Lines in the records below that contain the word "antibody" must each be copied.

EXERCISE INPUTS below:

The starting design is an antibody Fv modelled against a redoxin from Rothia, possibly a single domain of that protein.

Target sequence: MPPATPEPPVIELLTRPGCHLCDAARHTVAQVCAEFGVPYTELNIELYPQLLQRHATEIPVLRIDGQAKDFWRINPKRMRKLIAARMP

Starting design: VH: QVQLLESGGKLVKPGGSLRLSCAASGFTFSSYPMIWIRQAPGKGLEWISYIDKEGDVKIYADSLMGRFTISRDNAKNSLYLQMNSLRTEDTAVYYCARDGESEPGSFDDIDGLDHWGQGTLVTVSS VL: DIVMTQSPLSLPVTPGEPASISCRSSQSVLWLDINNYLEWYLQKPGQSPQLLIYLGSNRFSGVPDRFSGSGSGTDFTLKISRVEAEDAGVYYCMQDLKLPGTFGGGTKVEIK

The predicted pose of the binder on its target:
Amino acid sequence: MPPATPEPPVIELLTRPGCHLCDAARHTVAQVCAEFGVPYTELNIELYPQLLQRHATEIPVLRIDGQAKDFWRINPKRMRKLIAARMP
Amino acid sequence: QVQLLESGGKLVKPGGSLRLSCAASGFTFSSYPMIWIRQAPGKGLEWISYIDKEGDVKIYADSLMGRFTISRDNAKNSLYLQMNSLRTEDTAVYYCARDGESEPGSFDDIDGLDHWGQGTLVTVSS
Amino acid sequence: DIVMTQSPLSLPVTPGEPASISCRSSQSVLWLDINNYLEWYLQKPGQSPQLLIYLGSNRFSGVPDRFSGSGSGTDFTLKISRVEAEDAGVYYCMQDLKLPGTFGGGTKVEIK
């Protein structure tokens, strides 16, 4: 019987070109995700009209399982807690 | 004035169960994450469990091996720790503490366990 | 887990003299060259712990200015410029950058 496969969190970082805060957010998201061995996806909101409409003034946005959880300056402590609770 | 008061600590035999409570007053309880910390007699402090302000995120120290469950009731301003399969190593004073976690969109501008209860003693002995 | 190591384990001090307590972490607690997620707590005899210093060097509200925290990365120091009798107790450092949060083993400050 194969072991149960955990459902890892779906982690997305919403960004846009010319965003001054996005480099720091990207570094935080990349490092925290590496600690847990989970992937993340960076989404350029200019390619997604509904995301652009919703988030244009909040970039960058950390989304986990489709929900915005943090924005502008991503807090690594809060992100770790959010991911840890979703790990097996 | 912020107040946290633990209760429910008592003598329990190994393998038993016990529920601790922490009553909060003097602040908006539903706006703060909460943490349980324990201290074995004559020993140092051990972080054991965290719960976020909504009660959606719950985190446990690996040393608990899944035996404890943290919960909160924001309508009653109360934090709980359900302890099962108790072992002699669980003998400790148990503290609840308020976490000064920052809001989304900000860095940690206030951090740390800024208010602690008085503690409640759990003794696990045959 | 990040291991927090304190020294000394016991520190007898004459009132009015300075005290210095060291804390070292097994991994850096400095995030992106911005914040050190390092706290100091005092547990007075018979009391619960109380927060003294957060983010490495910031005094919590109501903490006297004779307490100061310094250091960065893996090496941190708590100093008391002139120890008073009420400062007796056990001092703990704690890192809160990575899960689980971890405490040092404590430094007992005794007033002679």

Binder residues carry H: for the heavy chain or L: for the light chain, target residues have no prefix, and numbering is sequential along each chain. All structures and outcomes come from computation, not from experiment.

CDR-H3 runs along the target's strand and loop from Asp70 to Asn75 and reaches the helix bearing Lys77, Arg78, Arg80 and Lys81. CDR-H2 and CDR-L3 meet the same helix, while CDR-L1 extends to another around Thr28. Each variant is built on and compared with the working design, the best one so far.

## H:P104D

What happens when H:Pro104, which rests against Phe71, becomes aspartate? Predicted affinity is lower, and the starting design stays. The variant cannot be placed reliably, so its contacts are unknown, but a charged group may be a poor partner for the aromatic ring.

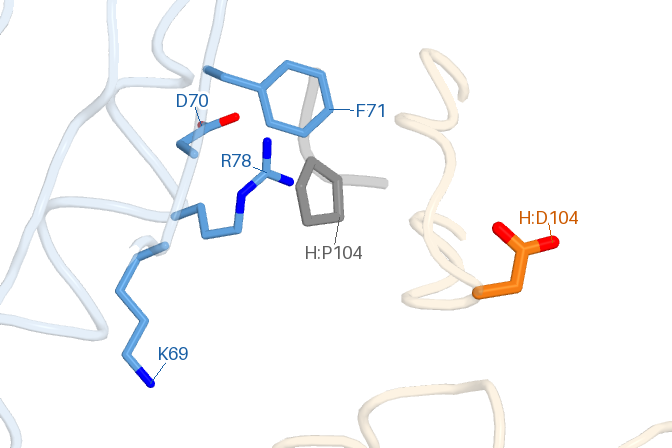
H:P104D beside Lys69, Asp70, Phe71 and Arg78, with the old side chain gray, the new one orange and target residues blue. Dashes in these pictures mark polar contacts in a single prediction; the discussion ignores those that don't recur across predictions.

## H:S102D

End of EXERCISE INPUTS.
EXERCISE INPUTS below:

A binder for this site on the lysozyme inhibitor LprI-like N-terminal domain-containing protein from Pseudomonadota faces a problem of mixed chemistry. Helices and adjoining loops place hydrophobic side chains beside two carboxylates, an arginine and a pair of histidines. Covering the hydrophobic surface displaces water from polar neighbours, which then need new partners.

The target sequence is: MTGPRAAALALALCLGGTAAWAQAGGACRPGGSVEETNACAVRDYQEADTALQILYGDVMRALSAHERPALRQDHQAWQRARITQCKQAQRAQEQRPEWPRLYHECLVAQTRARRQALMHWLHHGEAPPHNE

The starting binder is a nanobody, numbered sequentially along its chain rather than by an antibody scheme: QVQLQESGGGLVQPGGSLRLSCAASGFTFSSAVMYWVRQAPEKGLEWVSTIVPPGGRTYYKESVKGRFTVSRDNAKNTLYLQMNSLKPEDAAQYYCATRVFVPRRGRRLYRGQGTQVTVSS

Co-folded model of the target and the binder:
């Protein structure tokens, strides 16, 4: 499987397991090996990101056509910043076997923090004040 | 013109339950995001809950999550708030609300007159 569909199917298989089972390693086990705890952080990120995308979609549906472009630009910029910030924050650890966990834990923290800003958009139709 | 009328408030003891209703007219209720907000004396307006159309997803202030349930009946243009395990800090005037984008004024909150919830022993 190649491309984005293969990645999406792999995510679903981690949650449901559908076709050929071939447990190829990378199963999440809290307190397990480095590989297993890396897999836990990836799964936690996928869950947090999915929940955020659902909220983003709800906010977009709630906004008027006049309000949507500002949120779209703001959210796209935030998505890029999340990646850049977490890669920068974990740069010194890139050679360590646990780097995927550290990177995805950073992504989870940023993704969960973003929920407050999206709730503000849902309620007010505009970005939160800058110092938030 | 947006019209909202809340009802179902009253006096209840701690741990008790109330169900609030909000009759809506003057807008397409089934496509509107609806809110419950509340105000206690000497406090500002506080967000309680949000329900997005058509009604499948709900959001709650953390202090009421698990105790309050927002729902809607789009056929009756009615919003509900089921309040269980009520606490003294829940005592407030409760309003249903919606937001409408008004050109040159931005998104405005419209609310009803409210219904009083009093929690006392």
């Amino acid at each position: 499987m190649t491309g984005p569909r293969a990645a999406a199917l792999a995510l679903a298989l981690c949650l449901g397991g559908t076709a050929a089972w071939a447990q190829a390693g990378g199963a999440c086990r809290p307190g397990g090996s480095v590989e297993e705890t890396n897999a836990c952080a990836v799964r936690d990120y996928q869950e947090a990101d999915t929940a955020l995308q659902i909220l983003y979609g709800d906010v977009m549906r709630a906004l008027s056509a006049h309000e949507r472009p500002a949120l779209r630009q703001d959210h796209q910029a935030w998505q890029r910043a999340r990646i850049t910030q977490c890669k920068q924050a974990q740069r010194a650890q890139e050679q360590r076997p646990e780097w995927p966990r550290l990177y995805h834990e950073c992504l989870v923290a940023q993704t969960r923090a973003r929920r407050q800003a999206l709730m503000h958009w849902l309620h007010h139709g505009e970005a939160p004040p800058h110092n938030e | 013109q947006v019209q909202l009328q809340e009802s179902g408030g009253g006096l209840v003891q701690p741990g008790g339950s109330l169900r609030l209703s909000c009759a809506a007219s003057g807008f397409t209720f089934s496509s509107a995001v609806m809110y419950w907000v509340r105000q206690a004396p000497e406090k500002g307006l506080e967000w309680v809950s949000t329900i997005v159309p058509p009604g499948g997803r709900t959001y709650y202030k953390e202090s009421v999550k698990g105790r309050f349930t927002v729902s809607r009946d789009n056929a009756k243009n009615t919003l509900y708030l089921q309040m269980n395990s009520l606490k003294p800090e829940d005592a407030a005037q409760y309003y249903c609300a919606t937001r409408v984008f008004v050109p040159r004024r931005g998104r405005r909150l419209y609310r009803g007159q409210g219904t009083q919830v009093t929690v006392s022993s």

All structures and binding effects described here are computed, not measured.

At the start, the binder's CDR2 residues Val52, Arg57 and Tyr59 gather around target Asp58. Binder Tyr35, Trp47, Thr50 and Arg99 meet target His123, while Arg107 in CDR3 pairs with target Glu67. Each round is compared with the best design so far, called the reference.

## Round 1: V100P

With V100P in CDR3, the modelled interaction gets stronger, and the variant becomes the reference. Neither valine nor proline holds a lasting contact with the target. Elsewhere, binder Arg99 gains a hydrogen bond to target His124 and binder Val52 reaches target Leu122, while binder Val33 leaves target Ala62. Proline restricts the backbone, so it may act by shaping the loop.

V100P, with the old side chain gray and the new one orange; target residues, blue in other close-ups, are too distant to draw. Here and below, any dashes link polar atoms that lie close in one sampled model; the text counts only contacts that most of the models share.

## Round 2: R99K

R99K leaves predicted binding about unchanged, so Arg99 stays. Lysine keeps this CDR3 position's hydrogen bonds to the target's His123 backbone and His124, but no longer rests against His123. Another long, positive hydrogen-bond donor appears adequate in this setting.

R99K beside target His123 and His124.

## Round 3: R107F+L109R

End of EXERCISE INPUTS.

WRITTEN SOLUTION –
The starting design is an antibody Fv modelled against a redoxin from Rothia, possibly a single domain of that protein.
The starting binder is a nanobody, numbered sequentially along its chain rather than by an antibody scheme: QVQLQESGGGLVQPGGSLRLSCAASGFTFSSAVMYWVRQAPEKGLEWVSTIVPPGGRTYYKESVKGRFTVSRDNAKNTLYLQMNSLKPEDAAQYYCATRVFVPRRGRRLYRGQGTQVTVSS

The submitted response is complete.